**ASSIGNMENT:** Type out each record word for word. Pictures stay out.
--- DATASET Enclosed Below ---
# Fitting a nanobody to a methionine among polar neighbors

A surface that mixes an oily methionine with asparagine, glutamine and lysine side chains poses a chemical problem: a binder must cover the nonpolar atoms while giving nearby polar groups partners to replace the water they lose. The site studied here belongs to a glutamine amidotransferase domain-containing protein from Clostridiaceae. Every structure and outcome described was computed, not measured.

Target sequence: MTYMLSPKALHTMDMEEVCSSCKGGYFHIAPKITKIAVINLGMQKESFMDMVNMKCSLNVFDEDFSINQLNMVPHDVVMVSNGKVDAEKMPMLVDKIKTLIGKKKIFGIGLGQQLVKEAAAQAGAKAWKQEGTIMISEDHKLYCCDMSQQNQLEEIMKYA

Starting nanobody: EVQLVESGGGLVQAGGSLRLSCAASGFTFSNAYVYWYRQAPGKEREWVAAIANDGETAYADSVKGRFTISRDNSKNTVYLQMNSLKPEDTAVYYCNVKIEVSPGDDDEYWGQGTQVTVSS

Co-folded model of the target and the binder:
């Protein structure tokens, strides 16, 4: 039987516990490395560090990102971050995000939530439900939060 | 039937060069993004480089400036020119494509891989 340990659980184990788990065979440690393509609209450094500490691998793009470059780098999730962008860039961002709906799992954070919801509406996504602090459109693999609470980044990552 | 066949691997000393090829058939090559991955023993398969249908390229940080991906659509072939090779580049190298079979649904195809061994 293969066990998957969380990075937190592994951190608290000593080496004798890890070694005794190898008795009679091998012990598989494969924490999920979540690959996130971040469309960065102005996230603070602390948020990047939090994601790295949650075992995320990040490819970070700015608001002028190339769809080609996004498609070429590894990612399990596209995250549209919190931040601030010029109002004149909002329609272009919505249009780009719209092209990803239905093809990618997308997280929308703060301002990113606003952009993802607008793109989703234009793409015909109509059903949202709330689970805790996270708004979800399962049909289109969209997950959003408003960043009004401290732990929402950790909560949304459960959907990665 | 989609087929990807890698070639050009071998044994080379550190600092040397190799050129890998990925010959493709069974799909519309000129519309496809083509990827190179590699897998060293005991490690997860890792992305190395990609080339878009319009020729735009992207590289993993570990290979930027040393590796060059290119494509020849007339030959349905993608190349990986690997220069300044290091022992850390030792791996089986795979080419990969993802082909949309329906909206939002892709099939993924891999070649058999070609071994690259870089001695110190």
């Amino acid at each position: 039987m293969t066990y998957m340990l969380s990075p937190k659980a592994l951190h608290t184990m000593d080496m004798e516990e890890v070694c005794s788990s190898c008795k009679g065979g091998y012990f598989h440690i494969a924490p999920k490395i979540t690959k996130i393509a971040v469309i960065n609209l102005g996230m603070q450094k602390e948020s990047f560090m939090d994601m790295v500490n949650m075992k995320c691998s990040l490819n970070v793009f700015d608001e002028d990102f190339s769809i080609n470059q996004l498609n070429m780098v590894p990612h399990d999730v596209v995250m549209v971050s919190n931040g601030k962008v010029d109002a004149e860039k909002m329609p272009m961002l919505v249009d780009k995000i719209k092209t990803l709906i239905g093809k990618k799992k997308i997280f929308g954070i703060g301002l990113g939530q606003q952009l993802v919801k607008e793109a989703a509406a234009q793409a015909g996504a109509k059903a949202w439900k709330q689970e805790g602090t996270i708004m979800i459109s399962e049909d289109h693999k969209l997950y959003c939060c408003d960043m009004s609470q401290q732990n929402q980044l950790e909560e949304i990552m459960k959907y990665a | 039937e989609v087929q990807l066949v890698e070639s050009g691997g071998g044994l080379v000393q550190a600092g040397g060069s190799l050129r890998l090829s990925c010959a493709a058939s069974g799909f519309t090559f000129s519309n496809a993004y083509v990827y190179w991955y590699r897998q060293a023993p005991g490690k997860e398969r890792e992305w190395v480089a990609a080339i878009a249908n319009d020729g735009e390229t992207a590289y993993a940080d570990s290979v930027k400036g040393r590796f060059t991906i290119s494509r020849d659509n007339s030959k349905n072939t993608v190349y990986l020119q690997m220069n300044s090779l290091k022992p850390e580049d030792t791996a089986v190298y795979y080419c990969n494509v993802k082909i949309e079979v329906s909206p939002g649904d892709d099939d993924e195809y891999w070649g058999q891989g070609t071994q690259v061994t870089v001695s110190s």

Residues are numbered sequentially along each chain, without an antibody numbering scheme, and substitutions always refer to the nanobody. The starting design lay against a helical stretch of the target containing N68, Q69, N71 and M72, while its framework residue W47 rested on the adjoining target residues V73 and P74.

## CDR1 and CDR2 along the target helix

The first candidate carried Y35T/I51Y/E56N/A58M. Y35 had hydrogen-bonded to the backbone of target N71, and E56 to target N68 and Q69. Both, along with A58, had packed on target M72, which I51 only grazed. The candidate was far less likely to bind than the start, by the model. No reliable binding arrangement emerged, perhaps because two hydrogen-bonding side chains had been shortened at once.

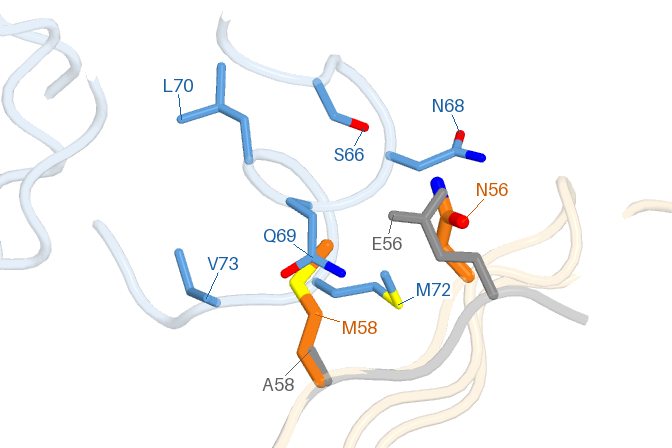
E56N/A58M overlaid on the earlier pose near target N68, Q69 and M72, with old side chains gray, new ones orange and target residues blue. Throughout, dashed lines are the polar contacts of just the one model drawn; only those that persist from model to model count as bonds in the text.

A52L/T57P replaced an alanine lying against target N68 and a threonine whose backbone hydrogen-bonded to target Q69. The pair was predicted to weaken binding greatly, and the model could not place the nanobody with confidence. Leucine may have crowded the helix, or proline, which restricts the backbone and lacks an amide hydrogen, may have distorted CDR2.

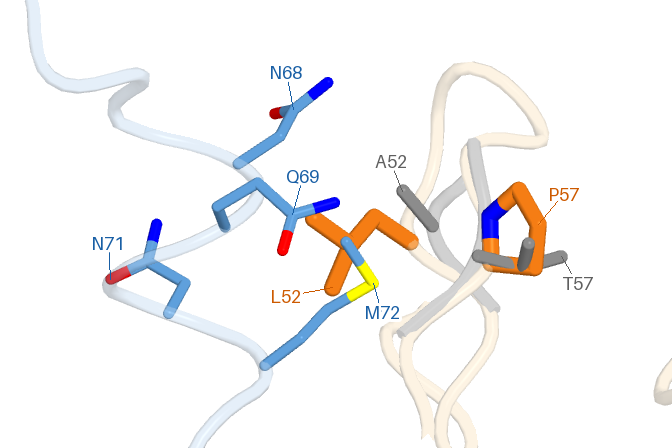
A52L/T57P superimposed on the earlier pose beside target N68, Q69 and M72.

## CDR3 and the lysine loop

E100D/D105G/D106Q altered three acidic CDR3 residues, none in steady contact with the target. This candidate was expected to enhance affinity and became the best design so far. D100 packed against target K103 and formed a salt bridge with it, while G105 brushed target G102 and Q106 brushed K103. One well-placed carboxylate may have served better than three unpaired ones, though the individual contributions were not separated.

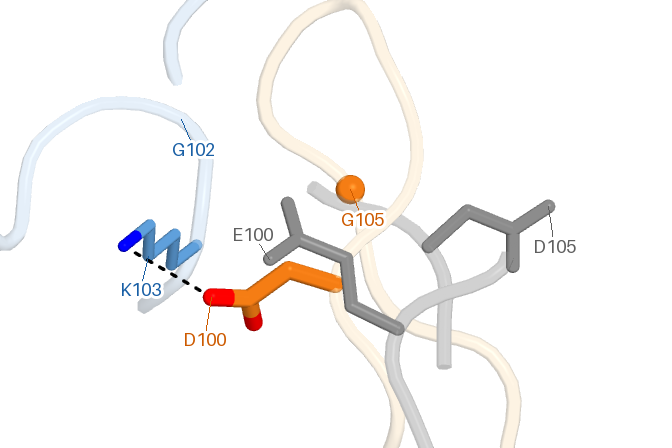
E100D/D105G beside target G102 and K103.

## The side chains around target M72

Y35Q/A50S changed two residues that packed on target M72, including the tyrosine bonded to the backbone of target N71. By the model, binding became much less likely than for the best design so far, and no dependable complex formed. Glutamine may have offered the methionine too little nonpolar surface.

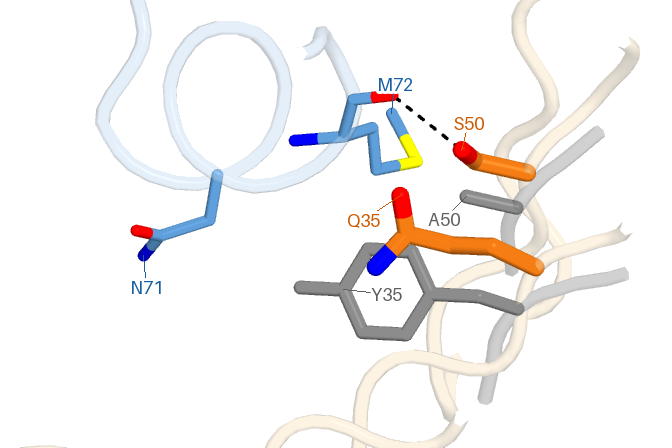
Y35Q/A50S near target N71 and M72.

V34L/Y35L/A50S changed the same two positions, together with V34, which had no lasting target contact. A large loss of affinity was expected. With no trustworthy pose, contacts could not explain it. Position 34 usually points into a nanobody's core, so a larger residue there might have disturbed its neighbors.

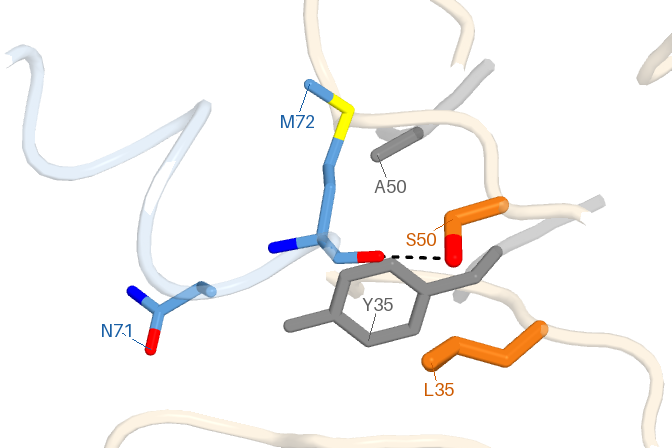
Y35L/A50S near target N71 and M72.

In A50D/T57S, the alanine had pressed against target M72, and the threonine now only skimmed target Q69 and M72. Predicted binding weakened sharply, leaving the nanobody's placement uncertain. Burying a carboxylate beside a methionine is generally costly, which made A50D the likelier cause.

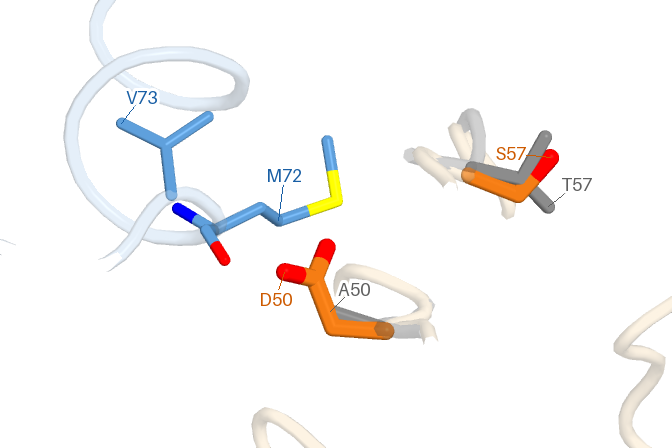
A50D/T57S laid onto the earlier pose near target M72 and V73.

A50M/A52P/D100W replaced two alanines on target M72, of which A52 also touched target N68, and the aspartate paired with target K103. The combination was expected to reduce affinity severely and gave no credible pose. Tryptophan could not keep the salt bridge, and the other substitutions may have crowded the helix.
--- End of Enclosed DATASET ---
**REPLY:**
# Fitting a nanobody to a methionine among polar neighbors

A surface that mixes an oily methionine with asparagine, glutamine and lysine side chains poses a chemical problem: a binder must cover the nonpolar atoms while giving nearby polar groups partners to replace the water they lose. The site studied here belongs to a glutamine amidotransferase domain-containing protein from Clostridiaceae. Every structure and outcome described was computed, not measured.

Target sequence: MTYMLSPKALHTMDMEEVCSSCKGGYFHIAPKITKIAVINLGMQKESFMDMVNMKCSLNVFDEDFSINQLNMVPHDVVMVSNGKVDAEKMPMLVDKIKTLIGKKKIFGIGLGQQLVKEAAAQAGAKAWKQEGTIMISEDHKLYCCDMSQQNQLEEIMKYA

Starting nanobody: EVQLVESGGGLVQAGGSLRLSCAASGFTFSNAYVYWYRQAPGKEREWVAAIANDGETAYADSVKGRFTISRDNSKNTVYLQMNSLKPEDTAVYYCNVKIEVSPGDDDEYWGQGTQVTVSS

Co-folded model of the target and the binder:
């Protein structure tokens, strides 16, 4: 039987516990490395560090990102971050995000939530439900939060 | 039937060069993004480089400036020119494509891989 340990659980184990788990065979440690393509609209450094500490691998793009470059780098999730962008860039961002709906799992954070919801509406996504602090459109693999609470980044990552 | 066949691997000393090829058939090559991955023993398969249908390229940080991906659509072939090779580049190298079979649904195809061994 293969066990998957969380990075937190592994951190608290000593080496004798890890070694005794190898008795009679091998012990598989494969924490999920979540690959996130971040469309960065102005996230603070602390948020990047939090994601790295949650075992995320990040490819970070700015608001002028190339769809080609996004498609070429590894990612399990596209995250549209919190931040601030010029109002004149909002329609272009919505249009780009719209092209990803239905093809990618997308997280929308703060301002990113606003952009993802607008793109989703234009793409015909109509059903949202709330689970805790996270708004979800399962049909289109969209997950959003408003960043009004401290732990929402950790909560949304459960959907990665 | 989609087929990807890698070639050009071998044994080379550190600092040397190799050129890998990925010959493709069974799909519309000129519309496809083509990827190179590699897998060293005991490690997860890792992305190395990609080339878009319009020729735009992207590289993993570990290979930027040393590796060059290119494509020849007339030959349905993608190349990986690997220069300044290091022992850390030792791996089986795979080419990969993802082909949309329906909206939002892709099939993924891999070649058999070609071994690259870089001695110190």
């Amino acid at each position: 039987m293969t066990y998957m340990l969380s990075p937190k659980a592994l951190h608290t184990m000593d080496m004798e516990e890890v070694c005794s788990s190898c008795k009679g065979g091998y012990f598989h440690i494969a924490p999920k490395i979540t690959k996130i393509a971040v469309i960065n609209l102005g996230m603070q450094k602390e948020s990047f560090m939090d994601m790295v500490n949650m075992k995320c691998s990040l490819n970070v793009f700015d608001e002028d990102f190339s769809i080609n470059q996004l498609n070429m780098v590894p990612h399990d999730v596209v995250m549209v971050s919190n931040g601030k962008v010029d109002a004149e860039k909002m329609p272009m961002l919505v249009d780009k995000i719209k092209t990803l709906i239905g093809k990618k799992k997308i997280f929308g954070i703060g301002l990113g939530q606003q952009l993802v919801k607008e793109a989703a509406a234009q793409a015909g996504a109509k059903a949202w439900k709330q689970e805790g602090t996270i708004m979800i459109s399962e049909d289109h693999k969209l997950y959003c939060c408003d960043m009004s609470q401290q732990n929402q980044l950790e909560e949304i990552m459960k959907y990665a | 039937e989609v087929q990807l066949v890698e070639s050009g691997g071998g044994l080379v000393q550190a600092g040397g060069s190799l050129r890998l090829s990925c010959a493709a058939s069974g799909f519309t090559f000129s519309n496809a993004y083509v990827y190179w991955y590699r897998q060293a023993p005991g490690k997860e398969r890792e992305w190395v480089a990609a080339i878009a249908n319009d020729g735009e390229t992207a590289y993993a940080d570990s290979v930027k400036g040393r590796f060059t991906i290119s494509r020849d659509n007339s030959k349905n072939t993608v190349y990986l020119q690997m220069n300044s090779l290091k022992p850390e580049d030792t791996a089986v190298y795979y080419c990969n494509v993802k082909i949309e079979v329906s909206p939002g649904d892709d099939d993924e195809y891999w070649g058999q891989g070609t071994q690259v061994t870089v001695s110190s």

Residues are numbered sequentially along each chain, without an antibody numbering scheme, and substitutions always refer to the nanobody. The starting design lay against a helical stretch of the target containing N68, Q69, N71 and M72, while its framework residue W47 rested on the adjoining target residues V73 and P74.

## CDR1 and CDR2 along the target helix

The first candidate carried Y35T/I51Y/E56N/A58M. Y35 had hydrogen-bonded to the backbone of target N71, and E56 to target N68 and Q69. Both, along with A58, had packed on target M72, which I51 only grazed. The candidate was far less likely to bind than the start, by the model. No reliable binding arrangement emerged, perhaps because two hydrogen-bonding side chains had been shortened at once.

E56N/A58M overlaid on the earlier pose near target N68, Q69 and M72, with old side chains gray, new ones orange and target residues blue. Throughout, dashed lines are the polar contacts of just the one model drawn; only those that persist from model to model count as bonds in the text.

A52L/T57P replaced an alanine lying against target N68 and a threonine whose backbone hydrogen-bonded to target Q69. The pair was predicted to weaken binding greatly, and the model could not place the nanobody with confidence. Leucine may have crowded the helix, or proline, which restricts the backbone and lacks an amide hydrogen, may have distorted CDR2.

A52L/T57P superimposed on the earlier pose beside target N68, Q69 and M72.

## CDR3 and the lysine loop

E100D/D105G/D106Q altered three acidic CDR3 residues, none in steady contact with the target. This candidate was expected to enhance affinity and became the best design so far. D100 packed against target K103 and formed a salt bridge with it, while G105 brushed target G102 and Q106 brushed K103. One well-placed carboxylate may have served better than three unpaired ones, though the individual contributions were not separated.

E100D/D105G beside target G102 and K103.

## The side chains around target M72

Y35Q/A50S changed two residues that packed on target M72, including the tyrosine bonded to the backbone of target N71. By the model, binding became much less likely than for the best design so far, and no dependable complex formed. Glutamine may have offered the methionine too little nonpolar surface.

Y35Q/A50S near target N71 and M72.

V34L/Y35L/A50S changed the same two positions, together with V34, which had no lasting target contact. A large loss of affinity was expected. With no trustworthy pose, contacts could not explain it. Position 34 usually points into a nanobody's core, so a larger residue there might have disturbed its neighbors.

Y35L/A50S near target N71 and M72.

In A50D/T57S, the alanine had pressed against target M72, and the threonine now only skimmed target Q69 and M72. Predicted binding weakened sharply, leaving the nanobody's placement uncertain. Burying a carboxylate beside a methionine is generally costly, which made A50D the likelier cause.

A50D/T57S laid onto the earlier pose near target M72 and V73.

A50M/A52P/D100W replaced two alanines on target M72, of which A52 also touched target N68, and the aspartate paired with target K103. The combination was expected to reduce affinity severely and gave no credible pose. Tryptophan could not keep the salt bridge, and the other substitutions may have crowded the helix.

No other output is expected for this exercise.